What is the origin of our penchant for “secrecy”?
Re: my ongoing “Recapitulation Project”: I continue to root around in the bowels of stuff I wrote decades ago. Usually I’m working with complete essays which, if I still appreciate them, I post here, under “AK Reader.” But there’s one piece of paper that, over the years, has continued to surface, over and over again, reminding me of when I wrote it down, in some kind of inspirational frenzy. No longer remember when or where, likely at least 40 years ago; in any case, the words on this old wrinkled piece of paper, for me at least, continue to provoke.
Here goes, verbatim, with the word “origins” larger and circled, in the left margin.
Secrecy is natural result when you didn’t get the privacy you needed. (When there is a collapse — or a non-building — of boundaries between self and others, so no sense of self. [The word “self” underlined, twice.]
Secrecy then becomes self’s way of assuring a (secret) identity in private. [The phrase “in private” added later and placed above.] Secret, because if others knew about it, they would take it away.
Healthy people give each other privacy — all the circles must be honored —. [By which I meant, the “circle of the self” as the first of a set of concentric circles radiating out from the center of the self. This idea, of “honoring all the circles,” has been one of my foundational assumptions all these years.[]
Unhealthy people deny others privacy and then force them into secrecy in order to obtain privacy.
Then, larger, and as if a crucial afterthought.
Holding or keeping secrets drains energy.
I think back to the times when I felt it necessary to keep a (very private i.e., secret) journal: always when I was in some kind of dicey, mutually controlling, mutually ambivalent relationship with a man. But not all men. For example, my deceased husband Jeff gave me plenty of room, and respected my individuality (the central “circle of my self”); furthermore, though I tried to control him, it didn’t work. He would just look at me as if I was nuts. I find it a very good sign that, after the first year or so, I felt no need to keep a journal during our 12 years together.
And let me confess — after all, I’m a forever recovering “Catholic”! As a young girl, if I found somebody’s journal, I would find a way to sneakily read it. And of course, felt guilty for doing so. But my need to understand “where they were coming from” was even stronger than my conscience. I was always, from an early age, highly aware of the enormous difference between what someone “showed” on the outside, and what they were “really like” on the inside. Or maybe I was just so aware of that difference in myself that I figured everybody must be like me?! Though of course, I pretended that I wasn’t like that, along with pretending that I did not read another person’s private journal. Not that anyone ever accused me of doing so. I was very careful . . .

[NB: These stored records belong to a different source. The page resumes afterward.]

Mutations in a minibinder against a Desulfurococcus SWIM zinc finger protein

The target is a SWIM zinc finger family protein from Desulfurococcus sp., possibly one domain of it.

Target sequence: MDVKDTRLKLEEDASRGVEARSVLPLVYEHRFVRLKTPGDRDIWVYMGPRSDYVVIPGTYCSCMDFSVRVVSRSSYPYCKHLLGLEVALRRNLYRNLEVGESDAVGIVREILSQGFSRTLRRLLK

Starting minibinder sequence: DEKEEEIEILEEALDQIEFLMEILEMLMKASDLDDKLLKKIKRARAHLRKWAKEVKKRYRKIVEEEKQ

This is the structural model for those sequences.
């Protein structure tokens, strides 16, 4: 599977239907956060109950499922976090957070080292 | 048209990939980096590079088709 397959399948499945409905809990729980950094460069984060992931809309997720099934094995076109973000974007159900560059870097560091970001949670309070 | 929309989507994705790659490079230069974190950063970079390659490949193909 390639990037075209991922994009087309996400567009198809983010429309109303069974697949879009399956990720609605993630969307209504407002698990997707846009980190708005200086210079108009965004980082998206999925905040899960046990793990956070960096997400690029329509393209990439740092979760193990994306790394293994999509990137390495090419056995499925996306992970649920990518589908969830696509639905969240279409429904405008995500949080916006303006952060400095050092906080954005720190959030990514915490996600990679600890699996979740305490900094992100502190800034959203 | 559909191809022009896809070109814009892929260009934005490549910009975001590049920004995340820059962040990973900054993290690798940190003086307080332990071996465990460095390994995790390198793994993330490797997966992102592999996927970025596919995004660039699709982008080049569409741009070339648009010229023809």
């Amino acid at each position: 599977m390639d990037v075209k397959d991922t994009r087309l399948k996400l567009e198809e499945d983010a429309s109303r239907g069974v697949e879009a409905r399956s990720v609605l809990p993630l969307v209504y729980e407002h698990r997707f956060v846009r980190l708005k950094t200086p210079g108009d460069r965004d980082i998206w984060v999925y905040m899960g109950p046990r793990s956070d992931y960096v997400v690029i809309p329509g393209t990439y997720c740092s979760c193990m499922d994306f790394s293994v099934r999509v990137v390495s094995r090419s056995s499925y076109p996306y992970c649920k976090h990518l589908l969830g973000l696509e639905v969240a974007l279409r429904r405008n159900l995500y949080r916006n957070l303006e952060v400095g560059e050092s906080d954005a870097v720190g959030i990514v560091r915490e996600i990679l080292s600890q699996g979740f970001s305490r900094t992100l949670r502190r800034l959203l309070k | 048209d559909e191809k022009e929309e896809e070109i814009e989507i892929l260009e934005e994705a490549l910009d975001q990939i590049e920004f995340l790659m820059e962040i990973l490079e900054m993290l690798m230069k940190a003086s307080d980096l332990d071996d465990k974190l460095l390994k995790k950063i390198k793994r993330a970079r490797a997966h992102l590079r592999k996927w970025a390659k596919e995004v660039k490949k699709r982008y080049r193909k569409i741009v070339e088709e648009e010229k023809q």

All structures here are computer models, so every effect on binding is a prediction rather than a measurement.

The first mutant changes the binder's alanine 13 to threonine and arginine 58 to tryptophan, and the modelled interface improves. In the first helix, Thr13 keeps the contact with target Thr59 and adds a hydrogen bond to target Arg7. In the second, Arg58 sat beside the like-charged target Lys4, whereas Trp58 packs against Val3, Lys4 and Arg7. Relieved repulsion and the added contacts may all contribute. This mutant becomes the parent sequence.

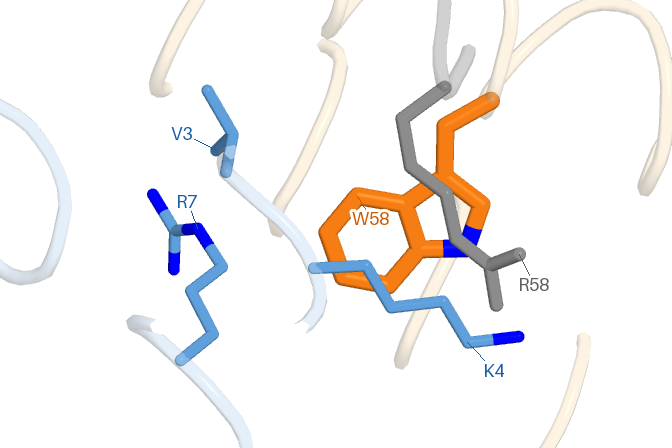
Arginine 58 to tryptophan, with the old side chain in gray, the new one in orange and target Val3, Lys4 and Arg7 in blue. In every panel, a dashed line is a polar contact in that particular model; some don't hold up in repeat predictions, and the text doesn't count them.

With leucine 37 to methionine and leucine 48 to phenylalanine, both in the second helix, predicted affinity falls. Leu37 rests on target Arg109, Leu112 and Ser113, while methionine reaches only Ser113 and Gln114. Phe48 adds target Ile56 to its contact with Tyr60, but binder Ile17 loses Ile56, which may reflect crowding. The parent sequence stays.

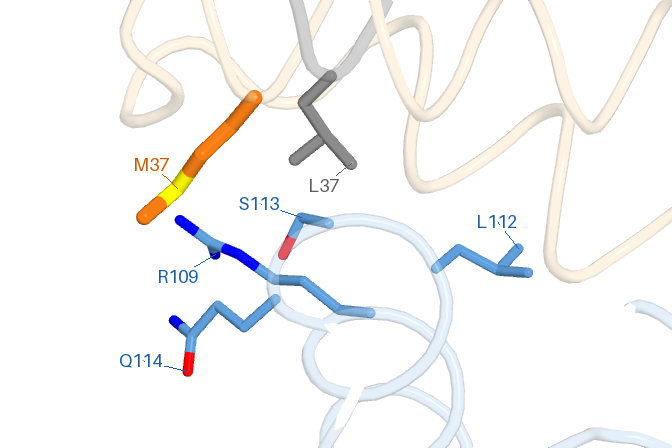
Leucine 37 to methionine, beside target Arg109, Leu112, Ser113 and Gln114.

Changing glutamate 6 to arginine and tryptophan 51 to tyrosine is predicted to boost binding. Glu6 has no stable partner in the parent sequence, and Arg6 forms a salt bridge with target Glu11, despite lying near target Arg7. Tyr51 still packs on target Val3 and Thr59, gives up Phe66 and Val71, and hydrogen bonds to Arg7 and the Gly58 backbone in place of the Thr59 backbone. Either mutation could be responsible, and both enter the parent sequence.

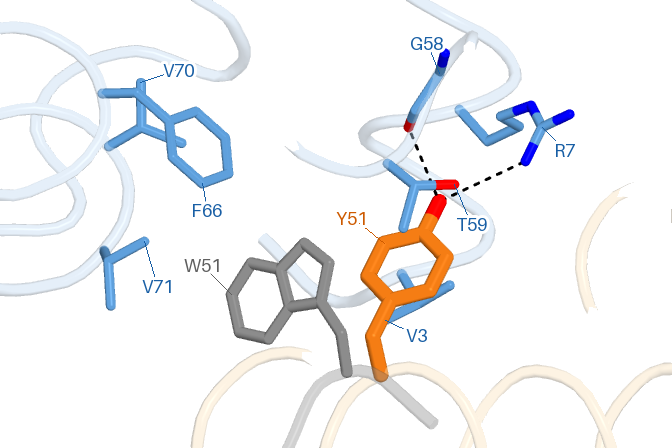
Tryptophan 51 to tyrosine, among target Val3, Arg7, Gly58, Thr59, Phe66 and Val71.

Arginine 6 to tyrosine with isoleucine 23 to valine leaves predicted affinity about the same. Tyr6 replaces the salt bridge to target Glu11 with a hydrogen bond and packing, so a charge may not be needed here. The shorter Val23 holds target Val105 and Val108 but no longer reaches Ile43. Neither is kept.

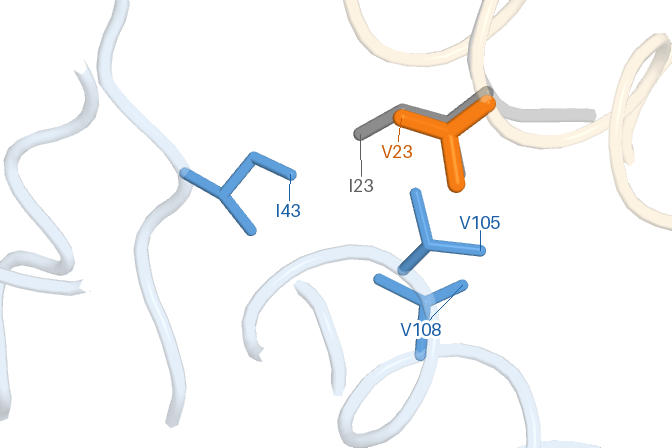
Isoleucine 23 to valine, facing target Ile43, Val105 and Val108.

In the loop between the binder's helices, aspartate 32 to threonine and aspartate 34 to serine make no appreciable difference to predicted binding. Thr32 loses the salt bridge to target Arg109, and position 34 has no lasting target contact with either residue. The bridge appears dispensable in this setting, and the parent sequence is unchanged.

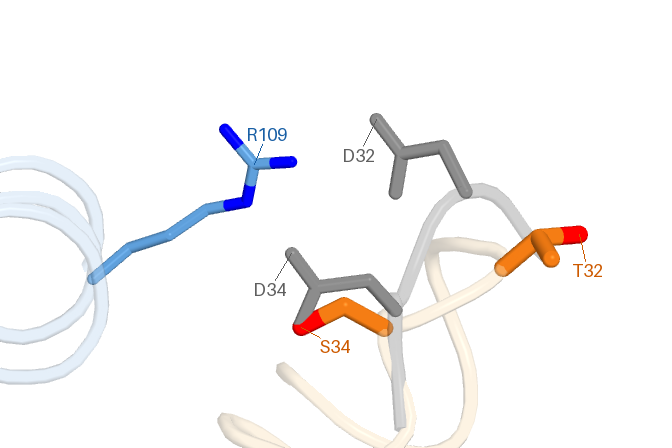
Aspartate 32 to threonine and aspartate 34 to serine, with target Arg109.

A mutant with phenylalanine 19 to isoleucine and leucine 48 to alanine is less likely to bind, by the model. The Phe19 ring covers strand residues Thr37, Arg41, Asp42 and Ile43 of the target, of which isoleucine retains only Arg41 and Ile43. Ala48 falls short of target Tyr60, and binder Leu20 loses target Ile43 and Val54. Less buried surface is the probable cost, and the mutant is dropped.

What would I have done had someone accused me of reading their journal? Would my conscience have won out? Or would I have lied, and thus doubled the guilt? Somehow I doubt it, since “telling the truth” was always a primary value for this Sagittarian.
In these days when we are obsessed with, and appalled by, the idea of government secrecy, and especially, of how nations (especially this one) uses the phrase “national security” as a justification for secrecy (and thus control — of at least information, and often much more), I like to remember that the need for secrecy starts inside each of us very early on, given this culture where the paradoxical needs for both individuality (privacy) and community are so rarely in balance.